Cilla and Cecil help us to feel

Research this week suggests that many people give relationship advice to loved ones on their deathbed. It seems many of us want to take the last chance to say what we have always meant to – but why wait?

It seems we aren’t all that great at showing our feelings, and particularly in expressing our needs, love or concern. It’s extremely chancy to wait until the last minute to tell someone you love them or to give them advice, but we seem paralysed when it comes to saying what we really feel.

Often, what we really want and need isn’t conveyed in rational conversations during moments of calm, but is blurted out during times of high tension. When you try to say what you mean during a row, there is always going to be a tendency to exaggerate, blame and provoke hurt and resentment rather than encourage a fruitful exchange. Bottling up whatever it is you feel or need because you don’t know how to say it, feel the other person should be able to mind-read, or because you think you may cause an argument, actually makes it all the more likely that a messy blow up will occur.

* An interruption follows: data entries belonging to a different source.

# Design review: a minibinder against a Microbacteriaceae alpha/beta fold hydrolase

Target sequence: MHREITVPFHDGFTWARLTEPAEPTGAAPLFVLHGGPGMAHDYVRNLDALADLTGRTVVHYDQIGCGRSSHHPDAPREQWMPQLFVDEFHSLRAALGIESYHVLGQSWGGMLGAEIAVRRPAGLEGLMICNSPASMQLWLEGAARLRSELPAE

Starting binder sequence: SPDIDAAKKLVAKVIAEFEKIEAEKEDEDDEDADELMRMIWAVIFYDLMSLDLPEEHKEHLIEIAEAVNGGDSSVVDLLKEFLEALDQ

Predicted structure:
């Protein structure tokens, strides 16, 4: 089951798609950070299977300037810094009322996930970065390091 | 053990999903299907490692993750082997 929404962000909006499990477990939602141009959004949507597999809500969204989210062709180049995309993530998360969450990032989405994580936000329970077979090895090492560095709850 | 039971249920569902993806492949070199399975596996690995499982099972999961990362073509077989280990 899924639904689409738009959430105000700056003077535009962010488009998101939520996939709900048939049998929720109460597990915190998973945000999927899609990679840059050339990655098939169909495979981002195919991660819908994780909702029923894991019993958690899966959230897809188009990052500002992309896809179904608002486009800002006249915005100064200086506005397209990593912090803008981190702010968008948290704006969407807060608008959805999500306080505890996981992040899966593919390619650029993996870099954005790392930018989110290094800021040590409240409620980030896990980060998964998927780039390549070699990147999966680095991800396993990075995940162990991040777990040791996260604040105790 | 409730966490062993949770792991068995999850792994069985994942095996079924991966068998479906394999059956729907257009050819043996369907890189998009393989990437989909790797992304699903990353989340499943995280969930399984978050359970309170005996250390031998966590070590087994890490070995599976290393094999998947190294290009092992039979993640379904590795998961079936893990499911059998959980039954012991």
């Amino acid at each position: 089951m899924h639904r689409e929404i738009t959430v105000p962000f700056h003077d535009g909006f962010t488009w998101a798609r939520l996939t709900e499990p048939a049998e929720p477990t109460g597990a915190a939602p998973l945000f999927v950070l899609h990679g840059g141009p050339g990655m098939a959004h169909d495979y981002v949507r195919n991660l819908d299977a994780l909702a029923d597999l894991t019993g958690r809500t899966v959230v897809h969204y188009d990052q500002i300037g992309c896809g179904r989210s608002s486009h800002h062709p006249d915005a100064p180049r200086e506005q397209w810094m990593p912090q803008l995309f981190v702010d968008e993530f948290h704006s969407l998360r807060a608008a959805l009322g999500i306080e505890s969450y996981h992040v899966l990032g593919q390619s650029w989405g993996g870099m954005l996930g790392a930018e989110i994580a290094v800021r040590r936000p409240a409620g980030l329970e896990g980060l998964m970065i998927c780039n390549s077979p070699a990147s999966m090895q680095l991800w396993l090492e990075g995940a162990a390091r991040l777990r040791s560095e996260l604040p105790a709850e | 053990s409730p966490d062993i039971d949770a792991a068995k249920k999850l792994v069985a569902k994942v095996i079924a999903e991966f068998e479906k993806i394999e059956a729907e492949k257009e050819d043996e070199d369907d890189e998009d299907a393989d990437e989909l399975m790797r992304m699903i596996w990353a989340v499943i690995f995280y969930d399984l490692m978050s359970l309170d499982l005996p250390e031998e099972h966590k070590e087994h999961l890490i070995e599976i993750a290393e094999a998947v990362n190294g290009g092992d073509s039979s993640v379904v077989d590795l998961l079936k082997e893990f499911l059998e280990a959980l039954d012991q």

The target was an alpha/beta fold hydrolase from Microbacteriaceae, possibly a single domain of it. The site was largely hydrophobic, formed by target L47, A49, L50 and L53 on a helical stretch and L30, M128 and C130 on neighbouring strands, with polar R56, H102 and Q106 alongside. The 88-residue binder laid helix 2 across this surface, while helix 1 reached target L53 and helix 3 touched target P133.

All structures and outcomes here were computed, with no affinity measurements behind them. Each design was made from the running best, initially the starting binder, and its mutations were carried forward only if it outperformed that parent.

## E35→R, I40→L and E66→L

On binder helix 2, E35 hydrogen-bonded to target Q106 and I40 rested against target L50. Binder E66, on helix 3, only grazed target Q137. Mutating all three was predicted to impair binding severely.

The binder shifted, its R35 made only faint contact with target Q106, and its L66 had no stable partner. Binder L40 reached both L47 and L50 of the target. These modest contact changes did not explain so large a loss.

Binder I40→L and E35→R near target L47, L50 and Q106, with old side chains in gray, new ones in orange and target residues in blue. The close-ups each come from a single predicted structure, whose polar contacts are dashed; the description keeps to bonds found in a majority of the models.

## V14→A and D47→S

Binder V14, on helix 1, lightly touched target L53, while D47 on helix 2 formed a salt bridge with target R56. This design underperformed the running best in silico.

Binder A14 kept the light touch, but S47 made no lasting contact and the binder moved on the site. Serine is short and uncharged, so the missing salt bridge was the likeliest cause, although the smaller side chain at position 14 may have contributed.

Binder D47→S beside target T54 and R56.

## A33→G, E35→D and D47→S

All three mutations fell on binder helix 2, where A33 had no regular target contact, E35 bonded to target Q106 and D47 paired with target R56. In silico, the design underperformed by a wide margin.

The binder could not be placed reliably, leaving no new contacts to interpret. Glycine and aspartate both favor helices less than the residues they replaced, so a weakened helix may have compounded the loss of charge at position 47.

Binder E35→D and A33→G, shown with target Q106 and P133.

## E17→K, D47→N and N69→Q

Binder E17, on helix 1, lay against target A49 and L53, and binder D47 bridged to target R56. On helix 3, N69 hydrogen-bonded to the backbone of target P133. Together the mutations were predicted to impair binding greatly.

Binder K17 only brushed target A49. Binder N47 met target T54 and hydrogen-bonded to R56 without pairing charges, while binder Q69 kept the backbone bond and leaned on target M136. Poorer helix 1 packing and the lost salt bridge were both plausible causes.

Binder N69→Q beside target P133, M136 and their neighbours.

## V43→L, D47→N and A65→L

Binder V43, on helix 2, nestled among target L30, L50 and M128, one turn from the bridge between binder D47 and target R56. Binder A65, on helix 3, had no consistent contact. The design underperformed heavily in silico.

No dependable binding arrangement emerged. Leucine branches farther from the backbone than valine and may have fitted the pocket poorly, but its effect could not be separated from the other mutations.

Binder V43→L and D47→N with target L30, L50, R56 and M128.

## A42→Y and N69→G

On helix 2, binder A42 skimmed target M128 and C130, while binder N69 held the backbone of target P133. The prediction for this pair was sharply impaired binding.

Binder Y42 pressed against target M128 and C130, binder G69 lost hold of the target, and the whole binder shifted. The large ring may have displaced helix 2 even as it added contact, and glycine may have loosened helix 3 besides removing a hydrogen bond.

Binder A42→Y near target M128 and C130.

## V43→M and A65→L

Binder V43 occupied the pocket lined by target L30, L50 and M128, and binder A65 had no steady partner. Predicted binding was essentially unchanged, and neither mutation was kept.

When we want something to change, instead of saying so and working out how it can be made to happen, we are more inclined to drop hints. Sometimes we are so sure we know what the answer will be that we don’t bother to ask - but we are often completely wrong.

Carrie, for instance, came from a large family which liked a celebration. The trouble was that her elder sister Susan organised all the family events and Carrie and her siblings felt no one else got a look in. Complaining about this to a friend one day, Carrie was amazed when the friend suggested that she should ask Susan if she would like some help to organise the next party.

“No point. She’ll just say no,” Carrie insisted.

“I bet she won’t. She’s probably exhausted. Try it,” her friend urged.

So Carrie called Susan and offered a hand with their mother’s forthcoming birthday bash.

“Oh yes, please,” Susan sighed gratefully. It turned out that Susan was also full of resentment because no one ever offered their help, and she was delighted to share the load.

It wouldn’t have been much use to wait until her deathbed for Susan to let on that the party planning was becoming a bit much or for Carrie to pitch in, but it seems that neither would have acted to change things without a hefty shove. Partly, this seems to be because many of us feel we have to put up with the way we have been positioned or with the cards life has dealt us. It’s true that there are some things that are impossible to change, but there are many more that are really simple to address, if we only dare.

Likewise, many of us suppress feelings of sadness and grief for fear of upsetting others. Often, therefore, families and friends are all putting on a brave face together, for fear of making each other cry, when they could be sharing their grief and probably some happy memories as well.

Sometimes, the feelings we don’t dare to show surface in a way we feel is more acceptable, such as when a famous person dies. Just recently, the death of Cilla Black has allowed many people to be publicly upset because the grief they are showing is experienced as being at one remove from their own feelings. They will miss the Cilla they know and love from her music and TV appearances, but the connection they have felt has made it possible to also mourn for lost parts of their own lives.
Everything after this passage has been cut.